Friday, July 3, 2009

What is an example of a simile in Crevecoeur's "Letters from an American Farmer"?

In letter number one, Crevecoeur describes a conversation he had about the art of writing letters with the minister of his village, who encouraged him in his epistolary endeavors. Crevecoeur relates an allegory that this minister had conveyed to him, as a form of encouragement.


According the Crevecoeur, the minister told him, “I observed when I first entered into the ministry and began to preach the word, I felt perplexed and dry, my mind was like unto a parched soil, which produced nothing, not even weeds.”


The key phrase that comprises the simile here is, “my mind was like unto a parched soil.”

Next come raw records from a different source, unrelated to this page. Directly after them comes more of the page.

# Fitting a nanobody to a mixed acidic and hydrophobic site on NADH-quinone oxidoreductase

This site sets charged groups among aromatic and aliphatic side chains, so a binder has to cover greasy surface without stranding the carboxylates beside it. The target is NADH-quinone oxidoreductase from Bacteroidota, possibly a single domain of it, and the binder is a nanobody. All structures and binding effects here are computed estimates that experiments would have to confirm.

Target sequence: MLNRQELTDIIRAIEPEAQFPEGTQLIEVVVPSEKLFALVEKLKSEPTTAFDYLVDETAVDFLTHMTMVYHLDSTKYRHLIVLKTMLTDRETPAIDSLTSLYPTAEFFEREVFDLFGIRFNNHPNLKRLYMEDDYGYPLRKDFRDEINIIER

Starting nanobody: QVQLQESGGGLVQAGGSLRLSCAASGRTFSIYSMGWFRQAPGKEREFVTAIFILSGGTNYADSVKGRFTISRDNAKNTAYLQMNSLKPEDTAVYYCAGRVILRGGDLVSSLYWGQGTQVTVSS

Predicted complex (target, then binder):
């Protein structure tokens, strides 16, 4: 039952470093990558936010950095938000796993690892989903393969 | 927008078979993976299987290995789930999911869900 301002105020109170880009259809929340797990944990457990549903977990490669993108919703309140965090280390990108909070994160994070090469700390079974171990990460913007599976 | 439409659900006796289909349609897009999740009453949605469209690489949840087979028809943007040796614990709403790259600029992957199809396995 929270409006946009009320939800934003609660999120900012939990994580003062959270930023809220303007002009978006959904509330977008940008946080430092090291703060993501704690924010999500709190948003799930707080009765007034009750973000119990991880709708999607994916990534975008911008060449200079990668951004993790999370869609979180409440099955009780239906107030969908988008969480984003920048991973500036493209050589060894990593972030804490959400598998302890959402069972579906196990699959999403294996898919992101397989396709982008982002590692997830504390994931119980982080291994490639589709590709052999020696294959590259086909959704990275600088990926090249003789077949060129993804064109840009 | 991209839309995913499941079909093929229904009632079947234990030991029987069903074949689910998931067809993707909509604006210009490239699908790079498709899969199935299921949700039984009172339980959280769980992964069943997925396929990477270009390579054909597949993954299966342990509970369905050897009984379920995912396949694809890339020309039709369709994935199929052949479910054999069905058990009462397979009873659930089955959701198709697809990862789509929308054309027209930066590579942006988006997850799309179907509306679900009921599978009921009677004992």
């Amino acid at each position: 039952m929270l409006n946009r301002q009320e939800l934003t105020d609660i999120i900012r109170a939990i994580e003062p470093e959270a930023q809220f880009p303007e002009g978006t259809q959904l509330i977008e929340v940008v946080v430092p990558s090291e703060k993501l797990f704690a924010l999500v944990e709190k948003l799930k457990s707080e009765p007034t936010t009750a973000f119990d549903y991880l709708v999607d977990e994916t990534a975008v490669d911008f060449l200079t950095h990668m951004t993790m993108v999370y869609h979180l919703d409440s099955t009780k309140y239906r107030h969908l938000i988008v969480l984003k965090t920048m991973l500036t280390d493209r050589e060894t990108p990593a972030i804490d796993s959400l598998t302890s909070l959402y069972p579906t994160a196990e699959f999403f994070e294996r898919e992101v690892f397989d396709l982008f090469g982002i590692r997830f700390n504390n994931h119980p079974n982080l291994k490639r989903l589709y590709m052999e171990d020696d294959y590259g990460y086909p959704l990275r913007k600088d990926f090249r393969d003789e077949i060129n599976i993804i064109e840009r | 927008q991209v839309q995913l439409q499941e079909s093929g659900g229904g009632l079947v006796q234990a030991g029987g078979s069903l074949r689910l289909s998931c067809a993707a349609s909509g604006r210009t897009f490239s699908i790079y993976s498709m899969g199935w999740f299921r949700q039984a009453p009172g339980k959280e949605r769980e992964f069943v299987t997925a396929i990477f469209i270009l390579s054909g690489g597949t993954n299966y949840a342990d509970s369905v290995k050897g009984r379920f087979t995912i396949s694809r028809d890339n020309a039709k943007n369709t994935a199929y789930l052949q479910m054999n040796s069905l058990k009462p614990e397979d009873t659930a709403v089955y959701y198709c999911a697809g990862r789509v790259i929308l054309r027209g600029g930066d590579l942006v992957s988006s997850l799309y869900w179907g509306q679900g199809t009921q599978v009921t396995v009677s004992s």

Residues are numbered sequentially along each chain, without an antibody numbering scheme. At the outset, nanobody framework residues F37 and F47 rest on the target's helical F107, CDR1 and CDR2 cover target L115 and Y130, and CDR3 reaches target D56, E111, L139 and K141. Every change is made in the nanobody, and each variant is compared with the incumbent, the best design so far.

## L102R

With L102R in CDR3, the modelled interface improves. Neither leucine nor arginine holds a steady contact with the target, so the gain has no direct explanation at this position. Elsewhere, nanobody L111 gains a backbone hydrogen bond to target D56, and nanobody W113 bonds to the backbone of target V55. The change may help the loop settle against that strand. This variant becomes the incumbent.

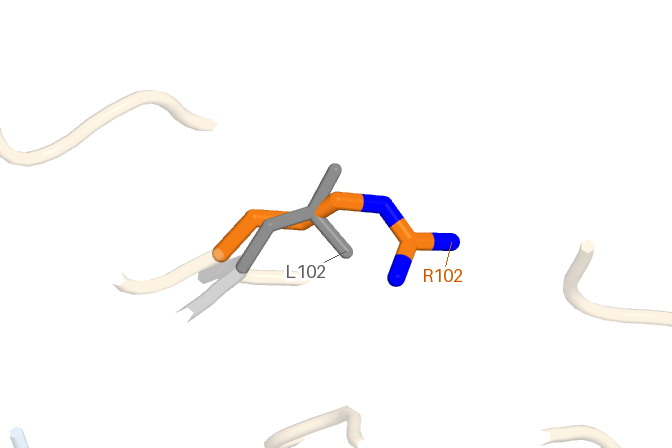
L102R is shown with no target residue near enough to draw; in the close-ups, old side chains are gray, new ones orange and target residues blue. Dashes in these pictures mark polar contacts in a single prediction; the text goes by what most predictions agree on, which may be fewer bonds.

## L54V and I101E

Here, Crevecoeur invites the reader to imagine that his mind, like drought-stricken farmland, was barren, and not capable of producing even the most careless of thoughts, or “weeds.” Yet through the process of study, Crevecoeur explains, the barren, infertile mind became fertile, and was able to produce a figurative harvest, which in this case, refers to the ability of the minister to write sermons.


A little further down in the first letter, Crevecoeur again invokes images of farming, specifically foreign-looking plants, to describe how alien the plain, utilitarian outfit of an American farmer would appear to a a scholar from the University of Cambridge in England. Those scholars, or “dons,” were accustomed to wearing formal gowns to signify their high social station.


“You will appear to him [the Cambridge scholar] something like one of our wild American plants, irregularly luxuriant in its various branches, which a European scholar may probably think ill placed and useless.” Again and again, Crevecoeur deploys similes and metaphors of farming to compare and contrast the conventions of the American Farmer with those of Europeans.